La Cour relève ensuite que cette interdiction « n’est (en effet) pas justifiée dès lors que les appareils utilisés peuvent être acquis et utilisés par de simples particuliers et que leur usage est autorisé aux esthéticiens pour les soins de photorajeunissement qui présentent des risques identiques à ceux concernant l’épilation. »
Par ailleurs, indique également l’arrêt, « Si l’épilation à la lumière pulsée est susceptible d’avoir des effets indésirables légers (selon l’ANSES, l’agence nationale de santé), et d’être soumise à des restrictions pour des motifs d’intérêt général, il n’en résulte pas que ces actes d’épilation ne puissent être effectués que par un médecin. »
En outre, la Cour retient que « le gouvernement français a notifié à la Commission européenne un projet de décret ouvrant la pratique de l’épilation à la lumière pulsée aux esthéticiens sous certaines conditions de formation. »
Les franchises Dépil Tech et Alesia Minceur ne sont plus condamnées
« Au vu de ces éléments, écrit la Cour de cassation, il y a lieu de revenir sur la jurisprudence antérieure et de considérer que l’interdiction de l’épilation à la lumière pulsée par des personnes autres que des médecins est contraire aux articles précités du TFUE. »
Conséquences : les sociétés Alesia Minceur et Dépil Tech « ne peuvent être légalement condamnées pour complicité d’exercice illégal de la médecine. » L’arrêt de la cour d’appel de Paris en date du 5 juin 2019 est cassé « sans renvoi ». Et le jugement de première instance « perd toute force exécutoire » concernant ces deux sociétés.

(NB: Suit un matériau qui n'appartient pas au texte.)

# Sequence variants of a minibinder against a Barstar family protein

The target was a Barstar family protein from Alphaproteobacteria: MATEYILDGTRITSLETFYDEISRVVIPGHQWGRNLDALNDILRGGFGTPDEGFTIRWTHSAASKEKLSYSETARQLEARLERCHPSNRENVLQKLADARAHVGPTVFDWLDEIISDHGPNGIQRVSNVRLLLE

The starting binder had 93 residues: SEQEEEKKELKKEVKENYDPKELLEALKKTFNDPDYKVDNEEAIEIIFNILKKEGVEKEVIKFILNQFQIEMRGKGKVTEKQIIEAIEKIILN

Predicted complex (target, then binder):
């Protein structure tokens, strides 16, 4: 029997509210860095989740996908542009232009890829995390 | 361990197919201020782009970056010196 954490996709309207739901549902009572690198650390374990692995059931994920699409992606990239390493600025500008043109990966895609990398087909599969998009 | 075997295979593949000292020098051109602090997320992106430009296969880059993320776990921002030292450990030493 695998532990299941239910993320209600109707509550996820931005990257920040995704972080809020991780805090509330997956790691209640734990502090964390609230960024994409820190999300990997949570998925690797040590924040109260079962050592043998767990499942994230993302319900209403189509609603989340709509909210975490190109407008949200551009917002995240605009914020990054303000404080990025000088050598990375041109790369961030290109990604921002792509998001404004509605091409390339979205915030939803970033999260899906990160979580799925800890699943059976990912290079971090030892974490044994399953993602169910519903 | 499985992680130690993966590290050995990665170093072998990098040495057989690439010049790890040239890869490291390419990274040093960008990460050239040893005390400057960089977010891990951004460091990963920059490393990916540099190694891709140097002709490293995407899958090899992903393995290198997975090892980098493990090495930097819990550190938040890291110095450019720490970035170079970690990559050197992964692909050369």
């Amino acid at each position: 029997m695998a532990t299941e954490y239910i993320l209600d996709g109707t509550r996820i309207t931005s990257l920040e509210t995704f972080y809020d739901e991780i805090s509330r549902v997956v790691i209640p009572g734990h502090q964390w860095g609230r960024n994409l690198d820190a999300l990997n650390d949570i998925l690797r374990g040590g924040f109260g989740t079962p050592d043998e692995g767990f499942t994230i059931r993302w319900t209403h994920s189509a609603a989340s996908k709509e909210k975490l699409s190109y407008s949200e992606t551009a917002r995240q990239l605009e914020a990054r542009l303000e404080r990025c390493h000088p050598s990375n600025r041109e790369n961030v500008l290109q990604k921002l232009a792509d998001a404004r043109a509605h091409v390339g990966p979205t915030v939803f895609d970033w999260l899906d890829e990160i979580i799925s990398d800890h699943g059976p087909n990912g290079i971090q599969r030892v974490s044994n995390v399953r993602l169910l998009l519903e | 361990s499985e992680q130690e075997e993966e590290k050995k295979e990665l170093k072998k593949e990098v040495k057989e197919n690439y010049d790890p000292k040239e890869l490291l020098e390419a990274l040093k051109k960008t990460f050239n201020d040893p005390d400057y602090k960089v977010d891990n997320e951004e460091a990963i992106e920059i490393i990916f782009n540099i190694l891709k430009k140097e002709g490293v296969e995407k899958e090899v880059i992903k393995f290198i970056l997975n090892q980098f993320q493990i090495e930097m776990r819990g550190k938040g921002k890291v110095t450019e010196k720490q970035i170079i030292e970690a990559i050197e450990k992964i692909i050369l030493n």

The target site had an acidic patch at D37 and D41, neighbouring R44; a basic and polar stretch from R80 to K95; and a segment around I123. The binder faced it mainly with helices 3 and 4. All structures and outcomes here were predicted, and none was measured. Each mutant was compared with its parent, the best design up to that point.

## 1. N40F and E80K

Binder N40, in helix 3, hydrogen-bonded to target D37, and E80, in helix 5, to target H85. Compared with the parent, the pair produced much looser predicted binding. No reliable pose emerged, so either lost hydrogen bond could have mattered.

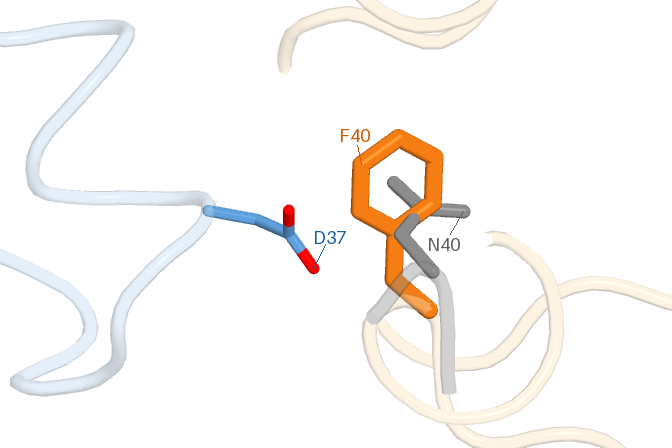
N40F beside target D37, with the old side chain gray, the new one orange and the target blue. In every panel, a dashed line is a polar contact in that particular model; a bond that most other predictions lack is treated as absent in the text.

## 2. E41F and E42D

Le décret gouvernemental ouvrant l’épilation à la lumière pulsée aux instituts de beauté n’est pas encore sorti. Et les règles encadrant la pratique sont toujours à fixer. Mais les esthéticiennes et les chaînes de franchise du secteur, dont notamment Dépil Tech qui a jusqu’ici été de nombreuses fois condamnée, sont, si l’on peut dire, sorties du confinement judiciaire auquel elles étaient contraintes.